The Division has been collaborating with several groups on various aspects of quantum light-matter interactions. These include bright twin beams and triplet generation with the group of Dr Maria Chekhova at MPL, Rydberg atoms in hollow core PCF with Dr Robert Löw at the University of Stuttgart and single-photon memories in cæsium-vapour-filled HC-PCF [Sprague (2014)] with Professor Ian Walmsley at the University of Oxford.
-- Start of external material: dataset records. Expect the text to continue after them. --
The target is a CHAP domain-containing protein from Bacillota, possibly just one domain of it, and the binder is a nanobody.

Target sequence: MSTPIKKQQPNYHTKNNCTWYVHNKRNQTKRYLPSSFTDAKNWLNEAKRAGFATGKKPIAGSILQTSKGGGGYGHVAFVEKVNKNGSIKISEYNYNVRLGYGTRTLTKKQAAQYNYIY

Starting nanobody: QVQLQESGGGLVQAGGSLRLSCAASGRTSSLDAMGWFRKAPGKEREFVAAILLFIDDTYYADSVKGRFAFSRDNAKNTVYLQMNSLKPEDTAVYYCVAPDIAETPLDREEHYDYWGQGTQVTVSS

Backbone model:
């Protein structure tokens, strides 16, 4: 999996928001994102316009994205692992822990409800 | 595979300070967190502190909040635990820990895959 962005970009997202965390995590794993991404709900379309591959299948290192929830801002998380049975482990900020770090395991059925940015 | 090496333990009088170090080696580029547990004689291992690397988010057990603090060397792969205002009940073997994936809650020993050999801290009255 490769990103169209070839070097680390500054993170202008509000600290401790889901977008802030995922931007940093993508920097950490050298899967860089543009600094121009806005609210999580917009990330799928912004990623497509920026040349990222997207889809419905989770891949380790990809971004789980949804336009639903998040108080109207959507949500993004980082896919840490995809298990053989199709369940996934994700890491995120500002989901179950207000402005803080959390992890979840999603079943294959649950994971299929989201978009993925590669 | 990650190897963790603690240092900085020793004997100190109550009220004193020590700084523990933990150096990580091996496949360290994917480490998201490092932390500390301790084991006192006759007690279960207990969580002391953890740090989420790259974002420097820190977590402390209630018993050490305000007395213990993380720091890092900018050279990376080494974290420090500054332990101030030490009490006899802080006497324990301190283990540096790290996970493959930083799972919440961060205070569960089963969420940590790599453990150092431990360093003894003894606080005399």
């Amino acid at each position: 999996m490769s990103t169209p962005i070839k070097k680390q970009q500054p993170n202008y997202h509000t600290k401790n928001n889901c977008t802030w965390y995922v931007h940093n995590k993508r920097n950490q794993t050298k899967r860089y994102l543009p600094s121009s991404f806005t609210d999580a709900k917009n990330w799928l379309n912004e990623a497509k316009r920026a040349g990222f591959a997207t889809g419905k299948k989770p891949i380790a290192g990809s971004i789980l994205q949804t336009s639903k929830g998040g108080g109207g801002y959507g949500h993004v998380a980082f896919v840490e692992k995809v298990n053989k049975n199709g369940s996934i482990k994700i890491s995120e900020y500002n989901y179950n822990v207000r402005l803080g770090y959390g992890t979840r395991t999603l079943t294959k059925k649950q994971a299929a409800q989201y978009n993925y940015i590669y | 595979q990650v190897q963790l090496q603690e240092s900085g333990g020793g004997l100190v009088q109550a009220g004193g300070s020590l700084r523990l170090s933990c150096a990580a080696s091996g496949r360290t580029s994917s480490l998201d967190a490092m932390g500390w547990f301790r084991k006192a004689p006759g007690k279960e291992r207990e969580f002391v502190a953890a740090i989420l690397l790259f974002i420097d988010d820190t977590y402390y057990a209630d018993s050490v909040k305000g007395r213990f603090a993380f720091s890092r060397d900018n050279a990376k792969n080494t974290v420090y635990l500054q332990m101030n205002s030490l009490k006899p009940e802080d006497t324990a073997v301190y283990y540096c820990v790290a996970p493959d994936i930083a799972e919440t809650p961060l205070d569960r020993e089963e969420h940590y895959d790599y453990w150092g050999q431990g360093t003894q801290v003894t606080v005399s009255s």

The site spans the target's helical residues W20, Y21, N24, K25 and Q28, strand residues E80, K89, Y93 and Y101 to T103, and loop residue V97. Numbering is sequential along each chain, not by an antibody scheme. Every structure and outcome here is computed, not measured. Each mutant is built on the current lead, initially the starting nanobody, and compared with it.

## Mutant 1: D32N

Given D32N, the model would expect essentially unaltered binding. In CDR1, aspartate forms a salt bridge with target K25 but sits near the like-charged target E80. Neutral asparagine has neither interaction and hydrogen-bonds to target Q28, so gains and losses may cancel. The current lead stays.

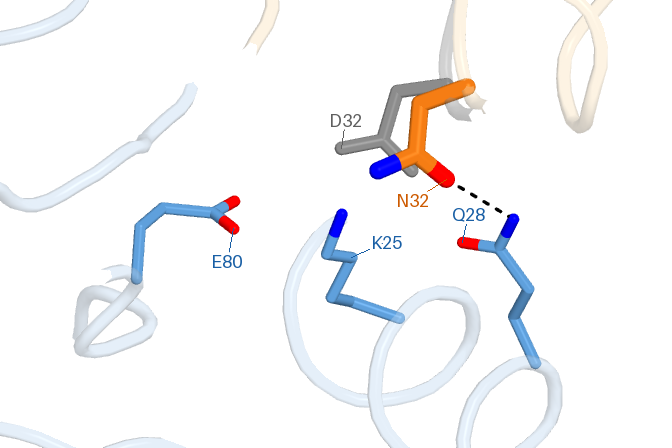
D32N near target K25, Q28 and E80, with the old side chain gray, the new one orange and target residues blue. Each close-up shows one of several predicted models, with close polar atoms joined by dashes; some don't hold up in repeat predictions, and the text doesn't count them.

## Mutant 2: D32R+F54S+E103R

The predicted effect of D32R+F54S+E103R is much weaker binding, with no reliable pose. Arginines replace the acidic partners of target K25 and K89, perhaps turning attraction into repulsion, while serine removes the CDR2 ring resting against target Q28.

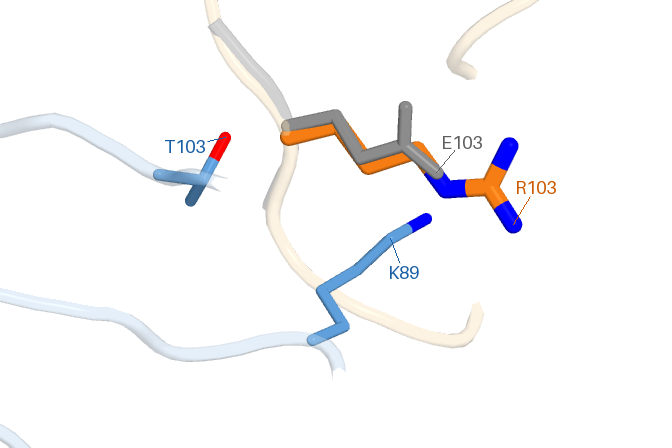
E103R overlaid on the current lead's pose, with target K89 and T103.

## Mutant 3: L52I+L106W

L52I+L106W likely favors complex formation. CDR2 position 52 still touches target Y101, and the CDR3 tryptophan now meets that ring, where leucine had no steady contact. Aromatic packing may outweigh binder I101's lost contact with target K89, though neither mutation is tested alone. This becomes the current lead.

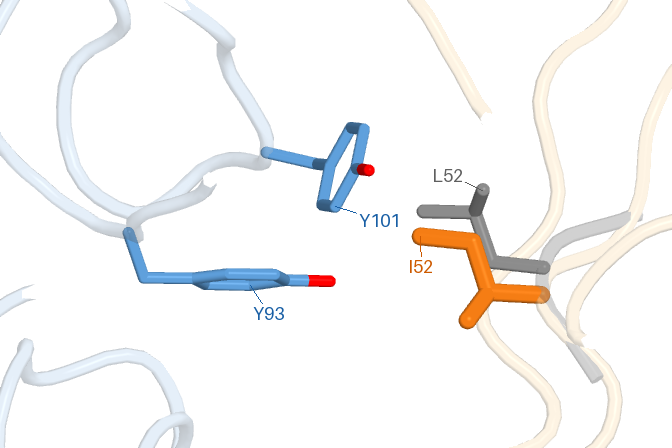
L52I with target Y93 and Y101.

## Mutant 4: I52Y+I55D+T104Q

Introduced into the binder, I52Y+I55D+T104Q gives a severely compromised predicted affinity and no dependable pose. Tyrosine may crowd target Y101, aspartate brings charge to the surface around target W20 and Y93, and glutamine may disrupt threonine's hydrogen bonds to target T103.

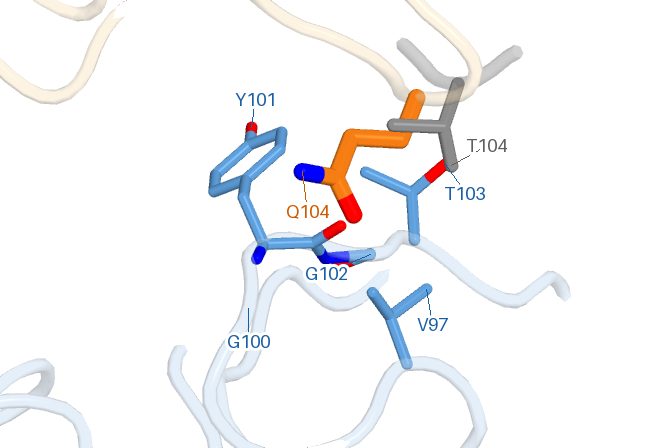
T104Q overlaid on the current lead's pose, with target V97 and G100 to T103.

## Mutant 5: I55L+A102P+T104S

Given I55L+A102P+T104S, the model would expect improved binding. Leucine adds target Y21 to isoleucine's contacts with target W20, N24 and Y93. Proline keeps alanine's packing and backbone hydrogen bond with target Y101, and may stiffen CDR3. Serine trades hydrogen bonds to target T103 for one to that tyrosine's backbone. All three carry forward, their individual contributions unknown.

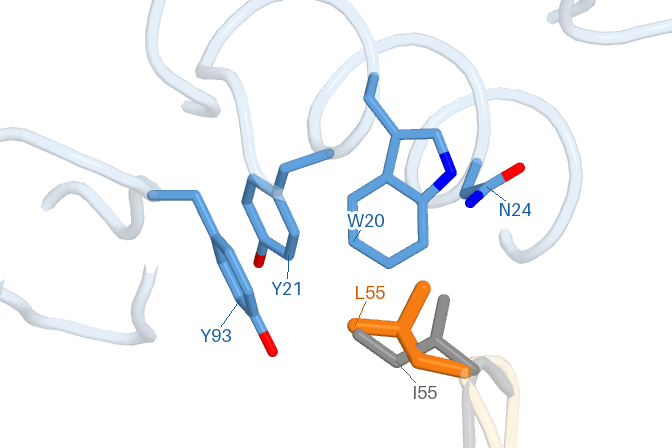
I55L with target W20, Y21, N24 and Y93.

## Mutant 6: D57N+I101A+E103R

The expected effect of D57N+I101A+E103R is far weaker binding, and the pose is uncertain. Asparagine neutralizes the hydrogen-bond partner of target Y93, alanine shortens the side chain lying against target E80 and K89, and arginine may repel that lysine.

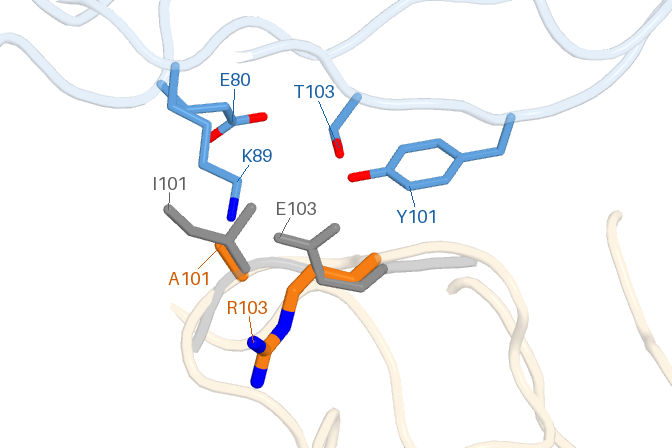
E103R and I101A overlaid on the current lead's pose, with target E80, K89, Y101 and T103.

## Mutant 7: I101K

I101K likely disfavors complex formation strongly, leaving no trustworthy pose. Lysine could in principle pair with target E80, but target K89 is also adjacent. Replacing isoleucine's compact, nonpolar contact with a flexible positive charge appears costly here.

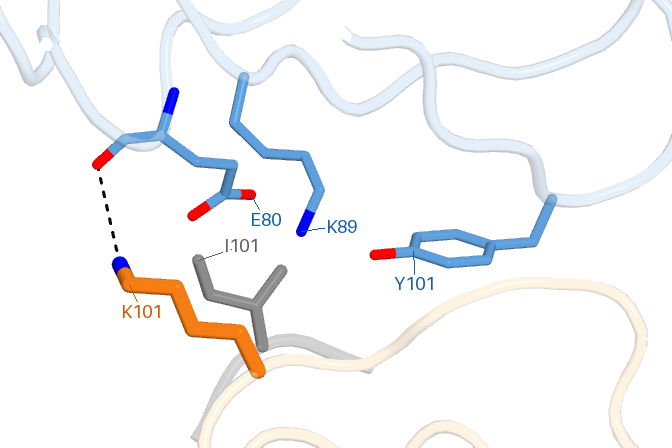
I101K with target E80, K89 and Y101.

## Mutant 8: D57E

Twin beams from noble-gas-filled hollow-core PCF

Correlated photons and twin beams are an essential resource for experiments in quantum optics. However, the number of available sources is very limited and the work-horse in the field is still parametric down-conversion in a nonlinear crystal. In this project, we exploit the unique properties of gas-filled kagomé-style PCF to generate photon-number-correlated twin beams. The nonlinear element used is the monatomic gas argon, so as to avoid Raman scattering. In this way the source overcomes a major problem in solid-core fibre-based sources: degradation due to Raman noise. Additionally, gas-filled kagomé-PCF offers the unique capability of tuning the dispersion landscape, making it possible to pressure-tune the wavelength of the generated signal and idler beams. We have observed up to 35% twin-beam squeezing below the shot-noise limit, together with a remarkable brightness of 2500 photons per spatiotemporal mode [Finger (2015)]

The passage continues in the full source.